# ENTRIES SHOWN:

• • • • •

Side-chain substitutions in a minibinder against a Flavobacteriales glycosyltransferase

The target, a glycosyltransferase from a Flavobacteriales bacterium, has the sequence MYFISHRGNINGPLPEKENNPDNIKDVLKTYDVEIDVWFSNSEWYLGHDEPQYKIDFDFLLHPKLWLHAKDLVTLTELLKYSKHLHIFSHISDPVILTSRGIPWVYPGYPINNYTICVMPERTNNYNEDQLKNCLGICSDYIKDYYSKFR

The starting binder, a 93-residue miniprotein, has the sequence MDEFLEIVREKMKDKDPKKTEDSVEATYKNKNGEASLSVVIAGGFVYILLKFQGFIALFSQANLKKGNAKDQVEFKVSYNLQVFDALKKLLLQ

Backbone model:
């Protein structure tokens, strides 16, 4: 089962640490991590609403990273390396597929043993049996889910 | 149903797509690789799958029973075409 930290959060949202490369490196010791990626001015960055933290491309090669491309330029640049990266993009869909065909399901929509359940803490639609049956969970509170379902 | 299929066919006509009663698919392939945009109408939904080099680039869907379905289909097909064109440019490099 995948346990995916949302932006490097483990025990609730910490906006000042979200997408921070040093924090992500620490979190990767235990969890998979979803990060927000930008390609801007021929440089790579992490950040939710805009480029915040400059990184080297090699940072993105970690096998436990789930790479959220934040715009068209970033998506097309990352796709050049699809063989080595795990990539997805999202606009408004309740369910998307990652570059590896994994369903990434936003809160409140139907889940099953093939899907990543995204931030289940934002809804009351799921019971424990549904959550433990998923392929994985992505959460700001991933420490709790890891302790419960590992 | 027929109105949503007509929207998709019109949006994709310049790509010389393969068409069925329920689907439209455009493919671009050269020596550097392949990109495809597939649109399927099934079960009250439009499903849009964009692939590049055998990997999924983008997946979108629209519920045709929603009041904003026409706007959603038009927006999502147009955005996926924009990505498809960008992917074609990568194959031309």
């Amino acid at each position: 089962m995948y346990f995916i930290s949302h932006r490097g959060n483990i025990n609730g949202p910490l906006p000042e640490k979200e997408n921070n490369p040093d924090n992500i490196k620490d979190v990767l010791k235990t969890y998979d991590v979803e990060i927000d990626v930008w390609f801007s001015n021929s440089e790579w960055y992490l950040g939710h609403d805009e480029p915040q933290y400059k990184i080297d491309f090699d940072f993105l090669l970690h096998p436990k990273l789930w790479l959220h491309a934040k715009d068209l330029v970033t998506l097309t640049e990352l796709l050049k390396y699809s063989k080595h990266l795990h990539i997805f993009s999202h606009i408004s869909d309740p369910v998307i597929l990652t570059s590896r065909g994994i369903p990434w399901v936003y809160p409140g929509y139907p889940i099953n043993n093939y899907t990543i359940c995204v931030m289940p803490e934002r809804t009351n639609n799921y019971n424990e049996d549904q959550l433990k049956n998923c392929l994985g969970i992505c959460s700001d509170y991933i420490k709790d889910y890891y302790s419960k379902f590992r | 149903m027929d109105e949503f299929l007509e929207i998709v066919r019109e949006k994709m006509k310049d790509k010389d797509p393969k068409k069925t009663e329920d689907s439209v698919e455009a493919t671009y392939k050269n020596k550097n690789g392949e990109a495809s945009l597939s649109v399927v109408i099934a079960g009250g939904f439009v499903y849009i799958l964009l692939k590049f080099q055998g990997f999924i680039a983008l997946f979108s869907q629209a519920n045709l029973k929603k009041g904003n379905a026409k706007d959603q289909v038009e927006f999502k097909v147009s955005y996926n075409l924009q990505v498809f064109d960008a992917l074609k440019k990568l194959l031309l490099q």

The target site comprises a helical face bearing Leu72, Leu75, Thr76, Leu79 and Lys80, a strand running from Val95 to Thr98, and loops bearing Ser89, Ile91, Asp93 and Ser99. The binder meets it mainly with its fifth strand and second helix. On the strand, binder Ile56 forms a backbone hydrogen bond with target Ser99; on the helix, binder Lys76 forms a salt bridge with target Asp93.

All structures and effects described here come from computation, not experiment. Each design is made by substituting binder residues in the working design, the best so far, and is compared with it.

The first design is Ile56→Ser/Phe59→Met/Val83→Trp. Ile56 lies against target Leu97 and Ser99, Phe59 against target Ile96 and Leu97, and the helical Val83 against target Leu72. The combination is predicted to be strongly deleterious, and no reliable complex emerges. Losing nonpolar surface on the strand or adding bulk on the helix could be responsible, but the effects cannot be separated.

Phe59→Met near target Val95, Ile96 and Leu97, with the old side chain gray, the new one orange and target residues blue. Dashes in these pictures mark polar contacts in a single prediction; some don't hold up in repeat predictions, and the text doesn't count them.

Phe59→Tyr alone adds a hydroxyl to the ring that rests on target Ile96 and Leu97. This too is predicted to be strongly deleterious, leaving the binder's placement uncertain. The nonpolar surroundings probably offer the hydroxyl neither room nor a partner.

• • • • •

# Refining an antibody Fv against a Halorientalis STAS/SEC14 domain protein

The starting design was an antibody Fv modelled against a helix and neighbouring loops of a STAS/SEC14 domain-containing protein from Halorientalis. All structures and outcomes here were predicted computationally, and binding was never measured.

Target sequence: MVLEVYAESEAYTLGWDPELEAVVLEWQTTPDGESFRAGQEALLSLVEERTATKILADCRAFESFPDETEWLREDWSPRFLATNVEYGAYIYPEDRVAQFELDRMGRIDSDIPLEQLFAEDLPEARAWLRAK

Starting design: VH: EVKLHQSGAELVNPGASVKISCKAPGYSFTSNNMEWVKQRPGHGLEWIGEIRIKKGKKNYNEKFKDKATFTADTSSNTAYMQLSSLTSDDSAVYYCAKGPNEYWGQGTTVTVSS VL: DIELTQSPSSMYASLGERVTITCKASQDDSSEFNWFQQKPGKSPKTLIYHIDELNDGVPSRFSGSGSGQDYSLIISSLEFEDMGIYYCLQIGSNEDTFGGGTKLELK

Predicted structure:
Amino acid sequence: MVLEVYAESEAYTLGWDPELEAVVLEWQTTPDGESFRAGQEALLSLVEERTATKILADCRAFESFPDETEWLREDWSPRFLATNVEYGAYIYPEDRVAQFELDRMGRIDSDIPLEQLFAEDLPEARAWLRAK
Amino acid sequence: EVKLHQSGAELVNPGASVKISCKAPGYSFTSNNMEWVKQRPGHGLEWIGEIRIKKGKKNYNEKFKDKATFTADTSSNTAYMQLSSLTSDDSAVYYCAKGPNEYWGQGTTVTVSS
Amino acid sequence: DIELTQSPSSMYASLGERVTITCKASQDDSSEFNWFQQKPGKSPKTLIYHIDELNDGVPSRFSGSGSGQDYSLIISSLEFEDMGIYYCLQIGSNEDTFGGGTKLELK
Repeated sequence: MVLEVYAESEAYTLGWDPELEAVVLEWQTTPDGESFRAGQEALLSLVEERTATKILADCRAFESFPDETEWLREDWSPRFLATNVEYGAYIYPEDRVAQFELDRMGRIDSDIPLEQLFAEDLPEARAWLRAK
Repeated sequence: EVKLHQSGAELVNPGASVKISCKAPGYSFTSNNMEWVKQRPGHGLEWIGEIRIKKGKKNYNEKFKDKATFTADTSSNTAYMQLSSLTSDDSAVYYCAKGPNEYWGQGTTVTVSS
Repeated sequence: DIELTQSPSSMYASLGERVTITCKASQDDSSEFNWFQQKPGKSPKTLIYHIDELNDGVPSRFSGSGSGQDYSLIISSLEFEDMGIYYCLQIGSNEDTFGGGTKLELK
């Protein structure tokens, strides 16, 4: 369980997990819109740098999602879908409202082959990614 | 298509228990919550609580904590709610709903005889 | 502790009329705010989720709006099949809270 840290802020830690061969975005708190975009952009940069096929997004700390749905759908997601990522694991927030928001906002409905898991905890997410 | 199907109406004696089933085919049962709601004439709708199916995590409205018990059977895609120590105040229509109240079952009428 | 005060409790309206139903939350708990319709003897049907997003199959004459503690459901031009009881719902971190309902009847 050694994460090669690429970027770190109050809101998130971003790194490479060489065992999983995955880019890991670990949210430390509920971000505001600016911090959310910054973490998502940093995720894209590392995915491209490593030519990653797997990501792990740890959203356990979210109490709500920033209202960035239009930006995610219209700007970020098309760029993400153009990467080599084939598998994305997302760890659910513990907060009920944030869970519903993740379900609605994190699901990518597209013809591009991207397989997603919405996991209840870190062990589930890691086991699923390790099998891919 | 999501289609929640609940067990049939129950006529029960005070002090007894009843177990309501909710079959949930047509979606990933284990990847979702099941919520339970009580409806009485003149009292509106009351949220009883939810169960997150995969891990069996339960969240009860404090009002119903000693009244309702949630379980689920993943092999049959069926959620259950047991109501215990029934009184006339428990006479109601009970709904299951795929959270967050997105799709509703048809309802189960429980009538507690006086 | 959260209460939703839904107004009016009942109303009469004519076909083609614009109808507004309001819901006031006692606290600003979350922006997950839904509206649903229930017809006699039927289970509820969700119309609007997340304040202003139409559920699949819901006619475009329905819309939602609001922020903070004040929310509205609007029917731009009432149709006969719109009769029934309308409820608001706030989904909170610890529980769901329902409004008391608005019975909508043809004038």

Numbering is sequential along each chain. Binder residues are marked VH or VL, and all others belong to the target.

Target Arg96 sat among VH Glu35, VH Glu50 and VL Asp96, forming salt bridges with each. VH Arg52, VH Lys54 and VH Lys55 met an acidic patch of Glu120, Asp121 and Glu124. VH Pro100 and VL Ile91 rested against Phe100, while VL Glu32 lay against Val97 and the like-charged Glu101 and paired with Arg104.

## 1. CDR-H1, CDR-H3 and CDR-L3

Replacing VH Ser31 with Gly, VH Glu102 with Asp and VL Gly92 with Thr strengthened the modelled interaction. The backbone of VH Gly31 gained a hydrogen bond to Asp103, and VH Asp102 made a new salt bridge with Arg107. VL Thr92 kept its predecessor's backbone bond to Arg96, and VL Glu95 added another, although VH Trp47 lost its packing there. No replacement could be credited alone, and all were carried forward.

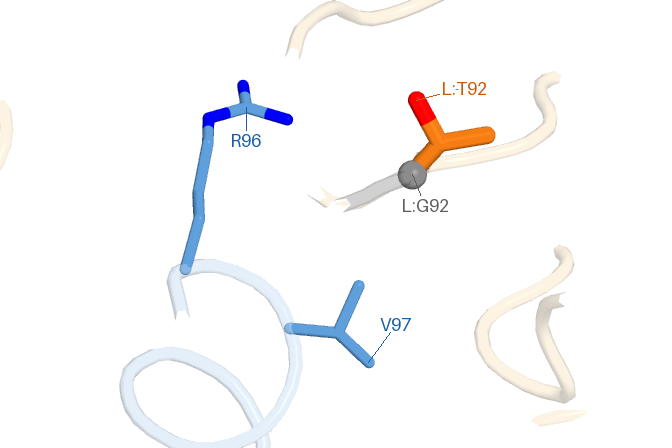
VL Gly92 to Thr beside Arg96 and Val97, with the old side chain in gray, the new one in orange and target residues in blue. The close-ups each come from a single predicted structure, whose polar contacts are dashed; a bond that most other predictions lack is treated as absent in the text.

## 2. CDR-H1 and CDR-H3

• • • • •

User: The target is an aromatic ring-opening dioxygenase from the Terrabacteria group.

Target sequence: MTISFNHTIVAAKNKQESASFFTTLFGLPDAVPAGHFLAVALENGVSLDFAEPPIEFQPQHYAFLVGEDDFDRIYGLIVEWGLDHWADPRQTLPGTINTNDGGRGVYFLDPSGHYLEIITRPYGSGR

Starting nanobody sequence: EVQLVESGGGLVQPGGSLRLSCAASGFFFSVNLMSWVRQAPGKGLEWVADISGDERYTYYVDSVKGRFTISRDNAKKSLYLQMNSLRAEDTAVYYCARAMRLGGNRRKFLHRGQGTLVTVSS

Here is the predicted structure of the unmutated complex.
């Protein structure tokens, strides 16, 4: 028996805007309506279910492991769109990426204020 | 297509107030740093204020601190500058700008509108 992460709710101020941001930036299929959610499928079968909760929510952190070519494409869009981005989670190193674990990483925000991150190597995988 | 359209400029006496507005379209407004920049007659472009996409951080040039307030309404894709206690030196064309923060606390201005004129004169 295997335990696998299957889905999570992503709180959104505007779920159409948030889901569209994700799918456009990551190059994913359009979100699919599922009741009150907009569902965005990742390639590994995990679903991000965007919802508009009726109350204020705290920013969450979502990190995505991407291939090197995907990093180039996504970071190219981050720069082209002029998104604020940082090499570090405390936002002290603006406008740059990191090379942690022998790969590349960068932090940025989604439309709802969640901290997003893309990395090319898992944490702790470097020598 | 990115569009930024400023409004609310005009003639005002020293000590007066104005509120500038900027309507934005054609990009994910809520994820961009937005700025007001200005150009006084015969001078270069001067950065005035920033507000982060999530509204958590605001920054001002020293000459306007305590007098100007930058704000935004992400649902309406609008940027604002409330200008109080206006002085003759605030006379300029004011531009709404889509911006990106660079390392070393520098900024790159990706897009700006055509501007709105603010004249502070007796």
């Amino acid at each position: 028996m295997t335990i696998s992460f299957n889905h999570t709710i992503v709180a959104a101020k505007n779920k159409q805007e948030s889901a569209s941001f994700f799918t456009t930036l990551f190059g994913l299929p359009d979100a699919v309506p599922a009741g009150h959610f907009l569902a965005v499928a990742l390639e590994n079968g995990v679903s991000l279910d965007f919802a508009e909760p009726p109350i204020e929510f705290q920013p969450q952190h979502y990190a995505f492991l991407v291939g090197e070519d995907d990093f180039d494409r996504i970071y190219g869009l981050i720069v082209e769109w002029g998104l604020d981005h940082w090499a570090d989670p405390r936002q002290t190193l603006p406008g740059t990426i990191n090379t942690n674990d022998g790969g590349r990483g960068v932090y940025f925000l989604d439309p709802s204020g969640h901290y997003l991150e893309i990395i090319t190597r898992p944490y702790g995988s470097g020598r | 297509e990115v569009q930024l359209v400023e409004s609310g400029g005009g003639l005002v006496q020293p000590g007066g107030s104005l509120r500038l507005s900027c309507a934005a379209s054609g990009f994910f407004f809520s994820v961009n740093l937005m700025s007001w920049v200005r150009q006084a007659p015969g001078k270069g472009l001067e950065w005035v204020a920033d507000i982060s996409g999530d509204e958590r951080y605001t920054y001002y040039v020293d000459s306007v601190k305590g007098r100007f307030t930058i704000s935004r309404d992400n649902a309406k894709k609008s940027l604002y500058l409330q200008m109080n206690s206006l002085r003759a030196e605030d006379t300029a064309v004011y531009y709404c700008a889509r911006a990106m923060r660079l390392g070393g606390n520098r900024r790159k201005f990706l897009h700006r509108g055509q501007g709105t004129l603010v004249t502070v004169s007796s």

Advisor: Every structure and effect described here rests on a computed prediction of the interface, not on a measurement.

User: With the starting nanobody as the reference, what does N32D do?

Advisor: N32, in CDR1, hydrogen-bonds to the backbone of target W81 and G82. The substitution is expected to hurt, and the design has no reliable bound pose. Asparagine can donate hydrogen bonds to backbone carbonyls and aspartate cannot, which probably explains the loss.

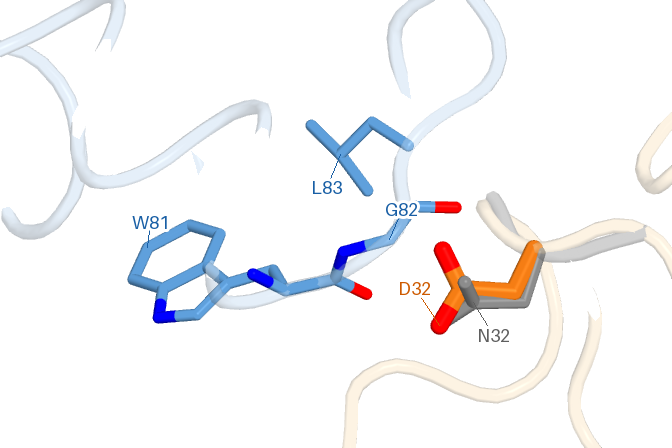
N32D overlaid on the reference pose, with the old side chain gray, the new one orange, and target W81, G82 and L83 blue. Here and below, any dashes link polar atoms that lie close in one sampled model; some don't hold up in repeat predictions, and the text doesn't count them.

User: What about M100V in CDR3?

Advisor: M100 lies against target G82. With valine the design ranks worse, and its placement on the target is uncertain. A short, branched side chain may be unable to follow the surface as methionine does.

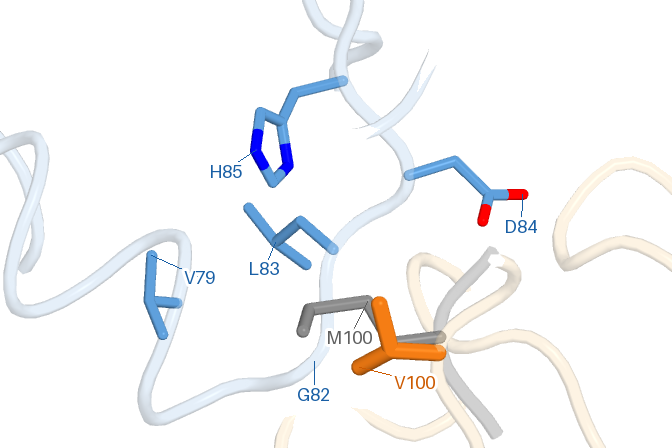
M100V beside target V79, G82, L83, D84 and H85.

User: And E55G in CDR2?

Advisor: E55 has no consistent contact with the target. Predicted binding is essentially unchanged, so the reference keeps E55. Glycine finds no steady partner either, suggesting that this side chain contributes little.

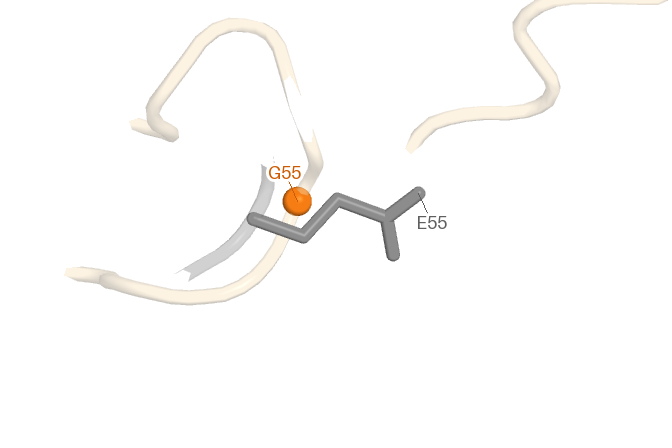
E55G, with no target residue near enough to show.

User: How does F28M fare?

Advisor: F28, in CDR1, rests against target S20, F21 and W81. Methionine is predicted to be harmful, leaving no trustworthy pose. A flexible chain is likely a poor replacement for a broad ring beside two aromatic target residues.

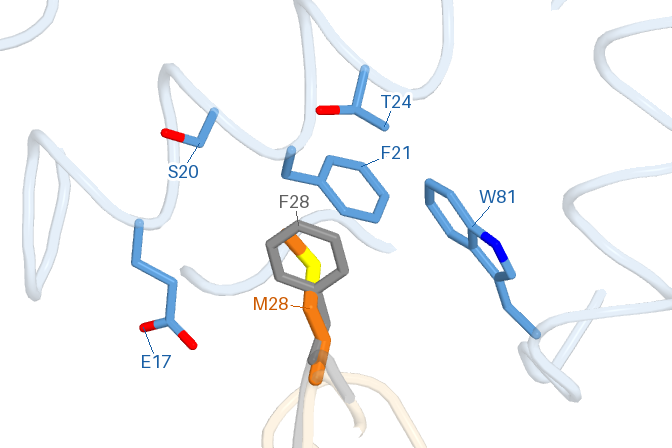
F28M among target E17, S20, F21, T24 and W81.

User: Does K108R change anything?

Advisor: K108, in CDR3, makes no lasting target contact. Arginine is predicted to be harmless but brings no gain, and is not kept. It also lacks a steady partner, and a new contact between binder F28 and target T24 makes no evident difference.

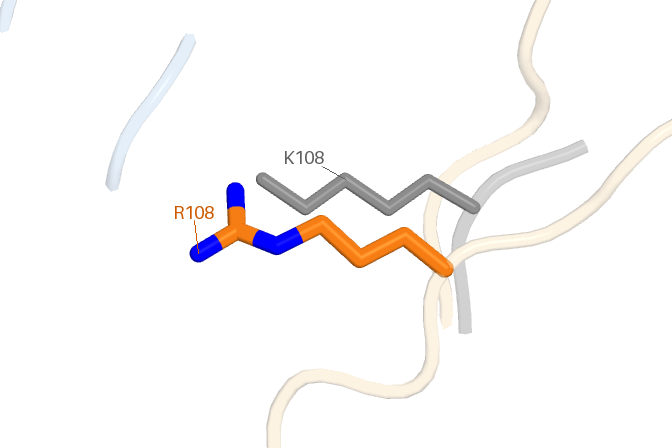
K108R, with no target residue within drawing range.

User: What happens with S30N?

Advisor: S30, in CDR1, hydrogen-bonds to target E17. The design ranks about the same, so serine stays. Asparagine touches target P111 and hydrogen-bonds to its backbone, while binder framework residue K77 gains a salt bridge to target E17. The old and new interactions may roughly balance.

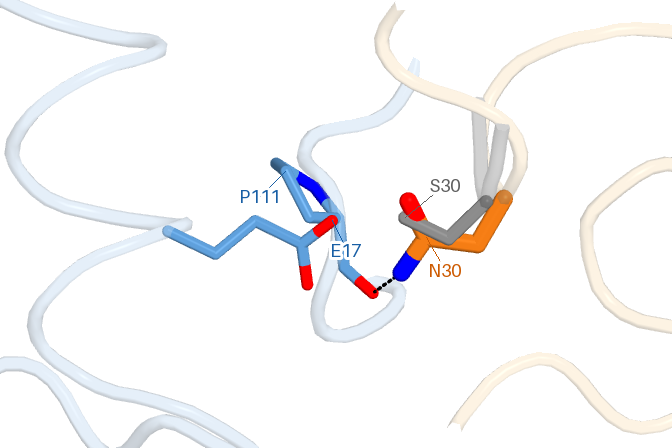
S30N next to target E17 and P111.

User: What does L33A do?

• • • • •

If the string "nonpolar" appears in a line of the entries, report the line.

# ANSWER BOX:
The first design is Ile56→Ser/Phe59→Met/Val83→Trp. Ile56 lies against target Leu97 and Ser99, Phe59 against target Ile96 and Leu97, and the helical Val83 against target Leu72. The combination is predicted to be strongly deleterious, and no reliable complex emerges. Losing nonpolar surface on the strand or adding bulk on the helix could be responsible, but the effects cannot be separated.
Phe59→Tyr alone adds a hydroxyl to the ring that rests on target Ile96 and Leu97. This too is predicted to be strongly deleterious, leaving the binder's placement uncertain. The nonpolar surroundings probably offer the hydroxyl neither room nor a partner.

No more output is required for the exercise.